* Given data
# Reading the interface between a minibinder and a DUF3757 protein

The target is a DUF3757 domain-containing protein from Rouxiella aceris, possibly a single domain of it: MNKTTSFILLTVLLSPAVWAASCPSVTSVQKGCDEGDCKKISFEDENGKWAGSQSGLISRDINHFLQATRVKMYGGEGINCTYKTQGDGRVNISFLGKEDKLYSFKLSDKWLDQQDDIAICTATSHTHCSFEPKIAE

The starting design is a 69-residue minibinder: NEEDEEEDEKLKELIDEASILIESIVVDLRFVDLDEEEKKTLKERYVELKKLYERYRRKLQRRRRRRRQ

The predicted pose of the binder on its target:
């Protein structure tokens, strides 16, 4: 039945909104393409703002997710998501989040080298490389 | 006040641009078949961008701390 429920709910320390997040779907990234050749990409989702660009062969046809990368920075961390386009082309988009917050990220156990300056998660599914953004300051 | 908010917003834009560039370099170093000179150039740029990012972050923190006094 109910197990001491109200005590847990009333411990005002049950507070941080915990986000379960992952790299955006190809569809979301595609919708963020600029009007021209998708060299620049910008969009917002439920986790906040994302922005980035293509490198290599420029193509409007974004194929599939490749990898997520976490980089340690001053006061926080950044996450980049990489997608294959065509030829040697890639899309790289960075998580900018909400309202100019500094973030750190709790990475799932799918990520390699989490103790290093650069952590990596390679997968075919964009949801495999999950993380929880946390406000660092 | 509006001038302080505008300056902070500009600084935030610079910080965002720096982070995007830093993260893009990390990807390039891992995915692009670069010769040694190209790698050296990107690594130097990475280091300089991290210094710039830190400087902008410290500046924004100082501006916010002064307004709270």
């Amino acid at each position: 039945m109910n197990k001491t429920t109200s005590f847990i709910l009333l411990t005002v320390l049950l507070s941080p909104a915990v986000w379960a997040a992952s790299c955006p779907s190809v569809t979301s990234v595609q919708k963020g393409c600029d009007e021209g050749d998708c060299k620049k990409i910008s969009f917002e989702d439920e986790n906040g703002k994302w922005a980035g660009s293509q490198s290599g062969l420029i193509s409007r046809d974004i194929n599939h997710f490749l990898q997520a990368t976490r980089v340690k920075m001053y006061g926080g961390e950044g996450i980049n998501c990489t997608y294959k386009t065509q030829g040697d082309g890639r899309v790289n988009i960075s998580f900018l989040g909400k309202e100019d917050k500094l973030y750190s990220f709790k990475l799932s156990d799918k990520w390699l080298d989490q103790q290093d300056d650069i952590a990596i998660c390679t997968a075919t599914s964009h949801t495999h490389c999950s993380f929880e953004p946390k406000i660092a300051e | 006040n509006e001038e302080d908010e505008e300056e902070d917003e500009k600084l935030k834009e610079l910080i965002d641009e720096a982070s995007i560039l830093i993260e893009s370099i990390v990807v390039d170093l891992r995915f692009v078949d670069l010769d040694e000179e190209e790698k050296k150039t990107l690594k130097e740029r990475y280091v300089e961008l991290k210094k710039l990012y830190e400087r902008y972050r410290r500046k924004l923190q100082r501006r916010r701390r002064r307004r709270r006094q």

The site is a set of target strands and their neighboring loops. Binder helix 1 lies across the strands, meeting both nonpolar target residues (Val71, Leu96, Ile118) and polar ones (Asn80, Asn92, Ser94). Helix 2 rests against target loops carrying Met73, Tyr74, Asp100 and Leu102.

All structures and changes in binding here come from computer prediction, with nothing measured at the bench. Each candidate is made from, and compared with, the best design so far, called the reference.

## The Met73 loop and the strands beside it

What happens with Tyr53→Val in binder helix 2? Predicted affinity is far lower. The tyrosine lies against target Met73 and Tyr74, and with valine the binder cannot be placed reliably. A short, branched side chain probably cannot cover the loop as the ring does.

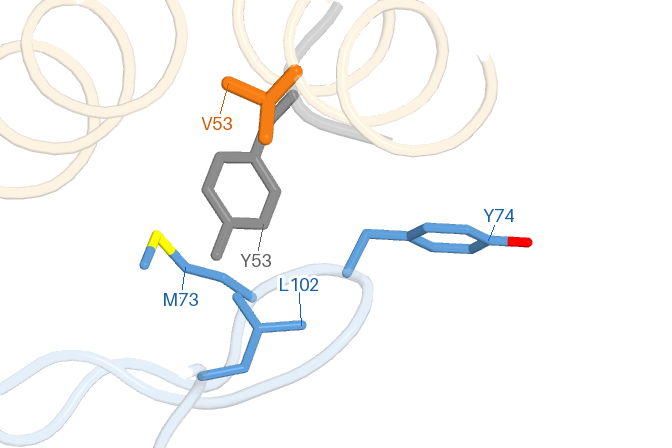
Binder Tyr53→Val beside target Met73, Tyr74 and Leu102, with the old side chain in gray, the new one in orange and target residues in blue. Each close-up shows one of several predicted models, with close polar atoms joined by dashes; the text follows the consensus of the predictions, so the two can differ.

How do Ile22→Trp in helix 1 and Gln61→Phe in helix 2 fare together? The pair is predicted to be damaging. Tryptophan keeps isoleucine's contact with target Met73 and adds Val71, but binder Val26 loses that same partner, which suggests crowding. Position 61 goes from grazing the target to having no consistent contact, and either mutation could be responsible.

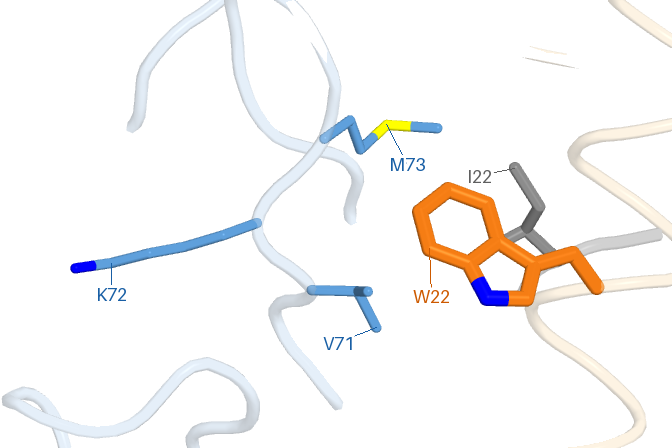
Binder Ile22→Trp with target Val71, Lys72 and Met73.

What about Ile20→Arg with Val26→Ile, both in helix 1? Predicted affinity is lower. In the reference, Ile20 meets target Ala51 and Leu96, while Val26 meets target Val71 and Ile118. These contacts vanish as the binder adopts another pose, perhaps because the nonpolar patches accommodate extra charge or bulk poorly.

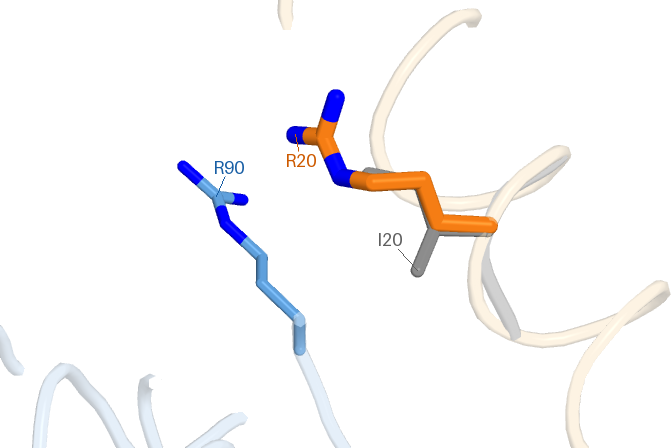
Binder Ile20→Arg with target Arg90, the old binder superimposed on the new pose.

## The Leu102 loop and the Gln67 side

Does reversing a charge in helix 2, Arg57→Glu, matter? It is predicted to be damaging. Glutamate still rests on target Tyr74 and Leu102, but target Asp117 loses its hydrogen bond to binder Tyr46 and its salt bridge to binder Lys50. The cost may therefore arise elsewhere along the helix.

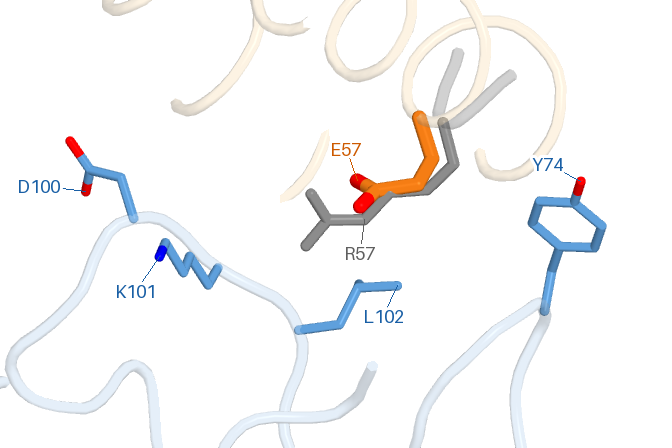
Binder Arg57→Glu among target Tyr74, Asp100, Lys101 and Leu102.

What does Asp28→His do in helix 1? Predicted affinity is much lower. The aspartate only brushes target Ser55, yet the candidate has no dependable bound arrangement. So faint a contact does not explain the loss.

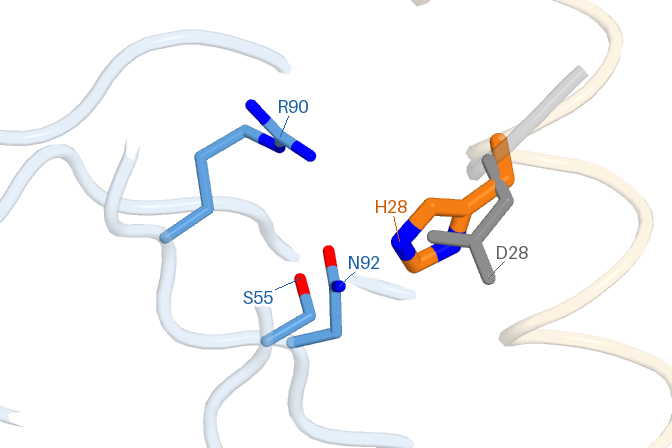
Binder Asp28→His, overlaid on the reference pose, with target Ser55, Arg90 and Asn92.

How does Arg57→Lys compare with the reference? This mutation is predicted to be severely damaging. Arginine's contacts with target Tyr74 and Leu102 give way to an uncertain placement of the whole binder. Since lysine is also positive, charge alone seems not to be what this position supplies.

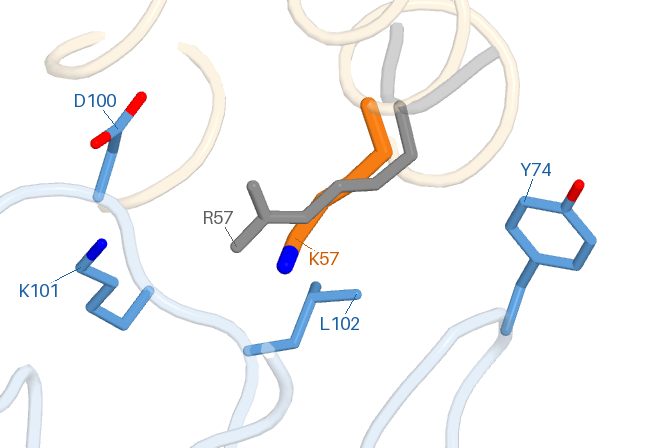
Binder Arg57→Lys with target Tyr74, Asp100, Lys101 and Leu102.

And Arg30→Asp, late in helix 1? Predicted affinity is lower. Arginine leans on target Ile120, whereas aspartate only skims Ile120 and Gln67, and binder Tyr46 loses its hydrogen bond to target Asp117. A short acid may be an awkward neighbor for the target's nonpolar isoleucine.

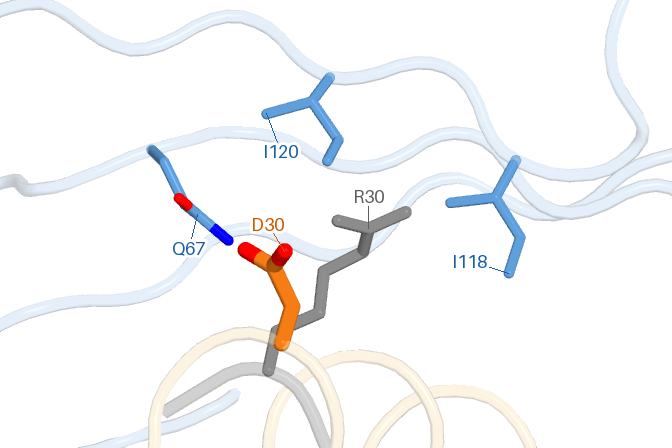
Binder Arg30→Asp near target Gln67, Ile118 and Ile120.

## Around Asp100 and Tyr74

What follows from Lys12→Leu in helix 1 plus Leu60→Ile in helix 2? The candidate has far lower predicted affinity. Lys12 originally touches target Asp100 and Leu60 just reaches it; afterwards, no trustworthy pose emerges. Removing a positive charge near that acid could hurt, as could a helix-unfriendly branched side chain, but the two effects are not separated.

* Activity
Find the line holding "## The Leu102 loop and the Gln67 side" in the data above. Retype it and every later line exactly, through the end, but not the pictures.

* Result of this task
## The Leu102 loop and the Gln67 side

Does reversing a charge in helix 2, Arg57→Glu, matter? It is predicted to be damaging. Glutamate still rests on target Tyr74 and Leu102, but target Asp117 loses its hydrogen bond to binder Tyr46 and its salt bridge to binder Lys50. The cost may therefore arise elsewhere along the helix.

Binder Arg57→Glu among target Tyr74, Asp100, Lys101 and Leu102.

What does Asp28→His do in helix 1? Predicted affinity is much lower. The aspartate only brushes target Ser55, yet the candidate has no dependable bound arrangement. So faint a contact does not explain the loss.

Binder Asp28→His, overlaid on the reference pose, with target Ser55, Arg90 and Asn92.

How does Arg57→Lys compare with the reference? This mutation is predicted to be severely damaging. Arginine's contacts with target Tyr74 and Leu102 give way to an uncertain placement of the whole binder. Since lysine is also positive, charge alone seems not to be what this position supplies.

Binder Arg57→Lys with target Tyr74, Asp100, Lys101 and Leu102.

And Arg30→Asp, late in helix 1? Predicted affinity is lower. Arginine leans on target Ile120, whereas aspartate only skims Ile120 and Gln67, and binder Tyr46 loses its hydrogen bond to target Asp117. A short acid may be an awkward neighbor for the target's nonpolar isoleucine.

Binder Arg30→Asp near target Gln67, Ile118 and Ile120.

## Around Asp100 and Tyr74

What follows from Lys12→Leu in helix 1 plus Leu60→Ile in helix 2? The candidate has far lower predicted affinity. Lys12 originally touches target Asp100 and Leu60 just reaches it; afterwards, no trustworthy pose emerges. Removing a positive charge near that acid could hurt, as could a helix-unfriendly branched side chain, but the two effects are not separated.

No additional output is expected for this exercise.